# [PROVIDED DATA]
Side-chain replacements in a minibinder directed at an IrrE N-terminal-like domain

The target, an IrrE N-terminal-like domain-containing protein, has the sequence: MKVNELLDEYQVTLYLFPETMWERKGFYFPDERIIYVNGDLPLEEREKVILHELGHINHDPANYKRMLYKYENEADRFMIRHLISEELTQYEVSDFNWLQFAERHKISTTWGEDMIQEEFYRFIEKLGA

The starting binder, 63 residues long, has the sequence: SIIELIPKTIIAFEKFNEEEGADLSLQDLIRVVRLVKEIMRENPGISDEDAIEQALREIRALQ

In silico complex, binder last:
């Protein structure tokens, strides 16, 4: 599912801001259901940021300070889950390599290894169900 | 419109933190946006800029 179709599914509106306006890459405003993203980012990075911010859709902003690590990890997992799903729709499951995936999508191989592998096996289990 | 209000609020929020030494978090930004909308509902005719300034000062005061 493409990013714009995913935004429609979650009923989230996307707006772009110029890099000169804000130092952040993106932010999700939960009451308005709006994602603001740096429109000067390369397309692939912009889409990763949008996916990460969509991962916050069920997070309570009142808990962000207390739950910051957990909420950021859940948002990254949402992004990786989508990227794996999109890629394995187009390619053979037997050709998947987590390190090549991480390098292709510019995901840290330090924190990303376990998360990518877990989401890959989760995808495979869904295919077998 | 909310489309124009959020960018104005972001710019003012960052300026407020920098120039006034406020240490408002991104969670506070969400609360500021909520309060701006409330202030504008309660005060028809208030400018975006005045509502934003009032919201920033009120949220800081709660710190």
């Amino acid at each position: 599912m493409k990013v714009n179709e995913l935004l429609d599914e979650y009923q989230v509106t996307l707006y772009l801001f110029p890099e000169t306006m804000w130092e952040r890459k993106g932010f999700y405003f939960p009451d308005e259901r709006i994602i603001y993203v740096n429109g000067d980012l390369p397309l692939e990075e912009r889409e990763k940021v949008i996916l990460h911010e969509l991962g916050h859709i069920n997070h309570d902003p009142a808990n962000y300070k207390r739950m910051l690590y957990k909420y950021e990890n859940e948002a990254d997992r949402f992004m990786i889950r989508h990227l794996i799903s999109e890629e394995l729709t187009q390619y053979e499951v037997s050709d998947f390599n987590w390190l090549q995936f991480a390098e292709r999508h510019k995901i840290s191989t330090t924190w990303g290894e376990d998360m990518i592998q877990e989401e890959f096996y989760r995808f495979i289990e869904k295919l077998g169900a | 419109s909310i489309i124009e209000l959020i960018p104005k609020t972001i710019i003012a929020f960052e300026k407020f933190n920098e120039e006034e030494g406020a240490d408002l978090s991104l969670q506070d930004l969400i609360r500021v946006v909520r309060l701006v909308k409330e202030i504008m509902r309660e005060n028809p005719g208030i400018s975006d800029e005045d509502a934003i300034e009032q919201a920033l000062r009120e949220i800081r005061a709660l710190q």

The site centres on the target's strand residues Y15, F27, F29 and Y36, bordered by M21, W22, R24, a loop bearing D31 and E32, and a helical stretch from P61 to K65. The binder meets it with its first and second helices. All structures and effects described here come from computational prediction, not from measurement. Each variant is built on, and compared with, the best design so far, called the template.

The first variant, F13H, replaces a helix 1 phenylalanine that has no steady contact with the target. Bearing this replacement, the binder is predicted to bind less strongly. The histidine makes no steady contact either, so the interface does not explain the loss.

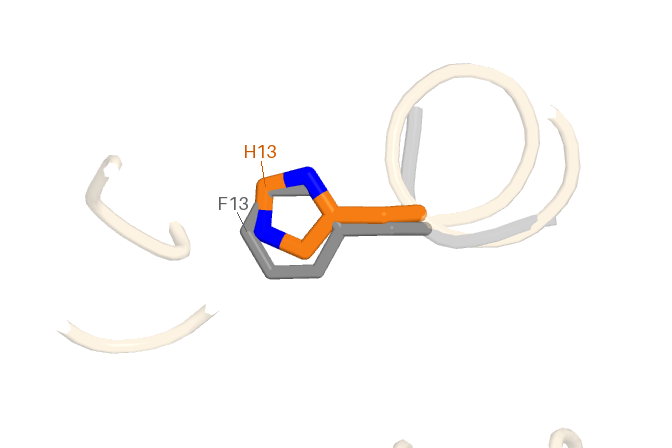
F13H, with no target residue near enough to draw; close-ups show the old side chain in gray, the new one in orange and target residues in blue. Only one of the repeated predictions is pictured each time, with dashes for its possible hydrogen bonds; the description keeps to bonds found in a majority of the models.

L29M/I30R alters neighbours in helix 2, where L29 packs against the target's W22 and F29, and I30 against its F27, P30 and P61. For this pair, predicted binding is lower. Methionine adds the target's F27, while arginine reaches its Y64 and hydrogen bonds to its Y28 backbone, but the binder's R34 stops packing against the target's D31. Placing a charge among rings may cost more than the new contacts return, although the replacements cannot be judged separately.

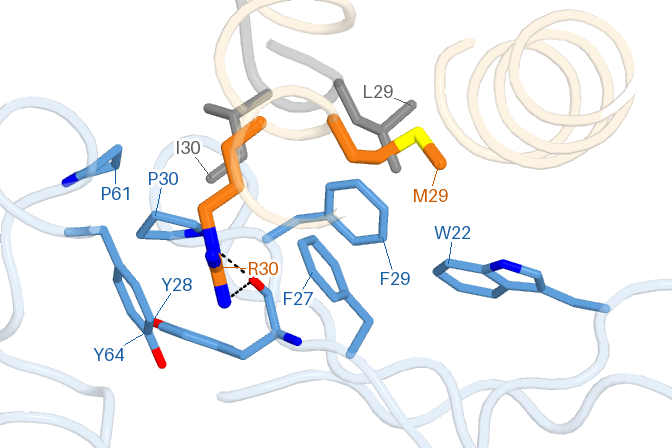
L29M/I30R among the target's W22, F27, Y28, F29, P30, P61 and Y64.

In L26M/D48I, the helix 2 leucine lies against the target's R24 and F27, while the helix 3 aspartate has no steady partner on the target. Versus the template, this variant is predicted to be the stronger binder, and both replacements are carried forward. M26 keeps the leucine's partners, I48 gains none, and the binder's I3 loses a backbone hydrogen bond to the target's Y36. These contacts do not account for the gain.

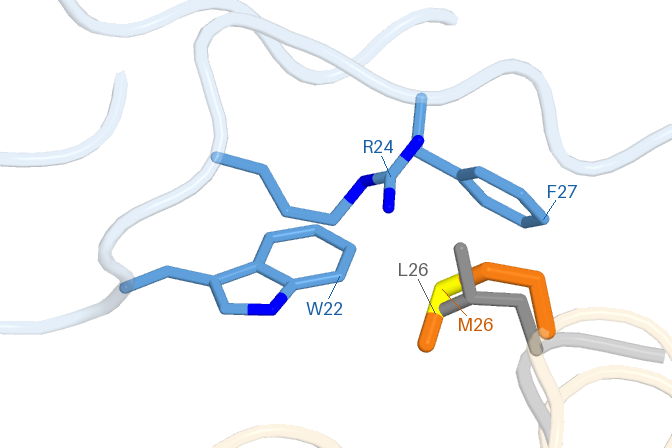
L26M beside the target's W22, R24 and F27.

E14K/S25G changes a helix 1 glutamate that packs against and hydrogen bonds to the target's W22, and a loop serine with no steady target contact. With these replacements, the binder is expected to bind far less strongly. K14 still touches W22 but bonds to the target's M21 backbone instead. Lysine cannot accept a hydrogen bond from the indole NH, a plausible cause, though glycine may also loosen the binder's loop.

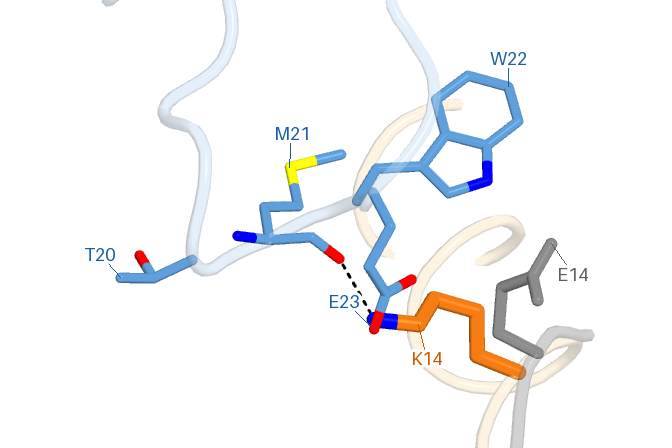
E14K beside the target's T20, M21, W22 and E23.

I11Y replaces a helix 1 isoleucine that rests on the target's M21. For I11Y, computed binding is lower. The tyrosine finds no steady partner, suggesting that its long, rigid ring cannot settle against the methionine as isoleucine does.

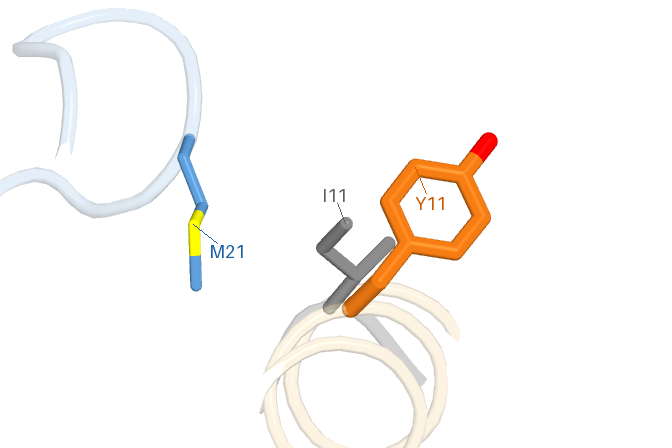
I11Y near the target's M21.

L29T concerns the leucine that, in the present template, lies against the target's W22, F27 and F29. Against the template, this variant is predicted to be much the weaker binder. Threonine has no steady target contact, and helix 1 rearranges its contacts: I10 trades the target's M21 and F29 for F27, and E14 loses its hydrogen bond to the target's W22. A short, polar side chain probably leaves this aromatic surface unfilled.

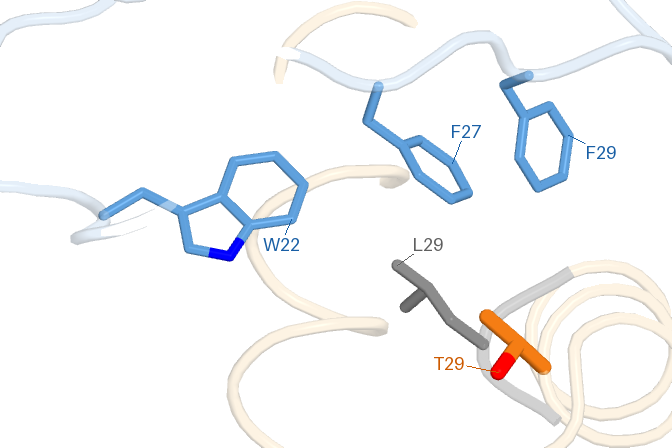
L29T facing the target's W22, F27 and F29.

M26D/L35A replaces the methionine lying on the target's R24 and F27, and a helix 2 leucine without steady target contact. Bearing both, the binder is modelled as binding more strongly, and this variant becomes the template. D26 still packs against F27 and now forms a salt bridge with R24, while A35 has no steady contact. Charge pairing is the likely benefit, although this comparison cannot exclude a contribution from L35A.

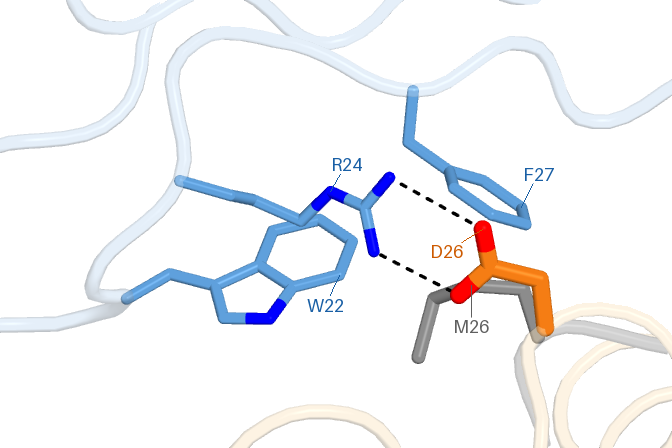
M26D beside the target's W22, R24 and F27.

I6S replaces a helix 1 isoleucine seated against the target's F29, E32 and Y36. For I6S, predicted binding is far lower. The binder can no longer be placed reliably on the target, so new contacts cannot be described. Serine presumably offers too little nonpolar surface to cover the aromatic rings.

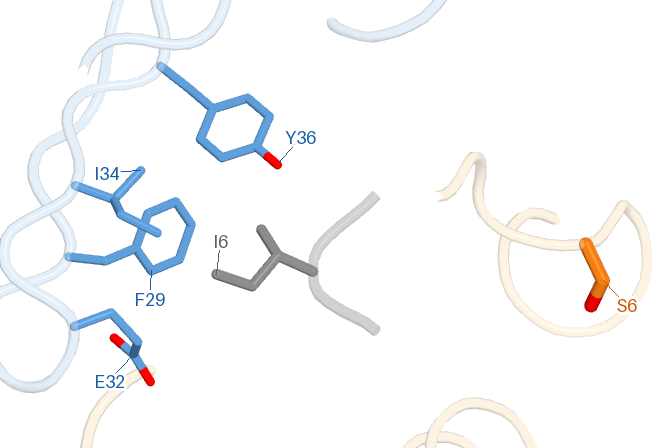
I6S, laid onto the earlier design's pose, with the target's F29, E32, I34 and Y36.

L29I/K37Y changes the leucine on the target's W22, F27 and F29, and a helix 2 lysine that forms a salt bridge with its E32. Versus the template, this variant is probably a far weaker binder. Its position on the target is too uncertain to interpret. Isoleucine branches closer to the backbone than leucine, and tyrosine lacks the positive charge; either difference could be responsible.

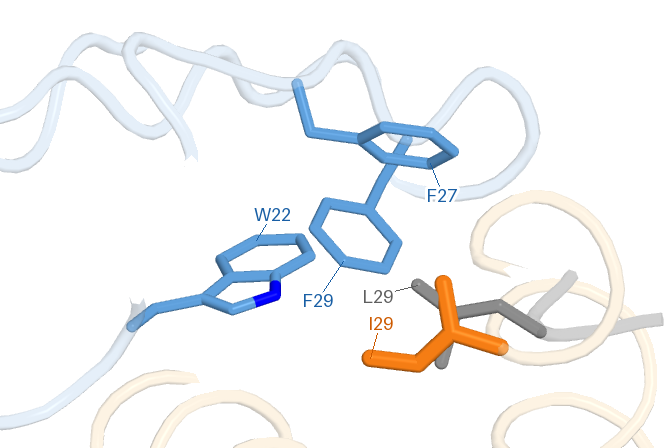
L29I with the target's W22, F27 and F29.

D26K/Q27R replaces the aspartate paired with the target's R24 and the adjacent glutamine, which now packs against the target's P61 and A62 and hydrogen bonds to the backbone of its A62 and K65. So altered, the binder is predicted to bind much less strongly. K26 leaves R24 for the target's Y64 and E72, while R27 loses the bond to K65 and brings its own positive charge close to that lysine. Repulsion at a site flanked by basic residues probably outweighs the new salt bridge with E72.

# [TASK INSTRUCTIONS]
Find each line in the records above that contains "described", and copy it.

# [SOLUTION TO THIS TASK]
The site centres on the target's strand residues Y15, F27, F29 and Y36, bordered by M21, W22, R24, a loop bearing D31 and E32, and a helical stretch from P61 to K65. The binder meets it with its first and second helices. All structures and effects described here come from computational prediction, not from measurement. Each variant is built on, and compared with, the best design so far, called the template.
I6S replaces a helix 1 isoleucine seated against the target's F29, E32 and Y36. For I6S, predicted binding is far lower. The binder can no longer be placed reliably on the target, so new contacts cannot be described. Serine presumably offers too little nonpolar surface to cover the aromatic rings.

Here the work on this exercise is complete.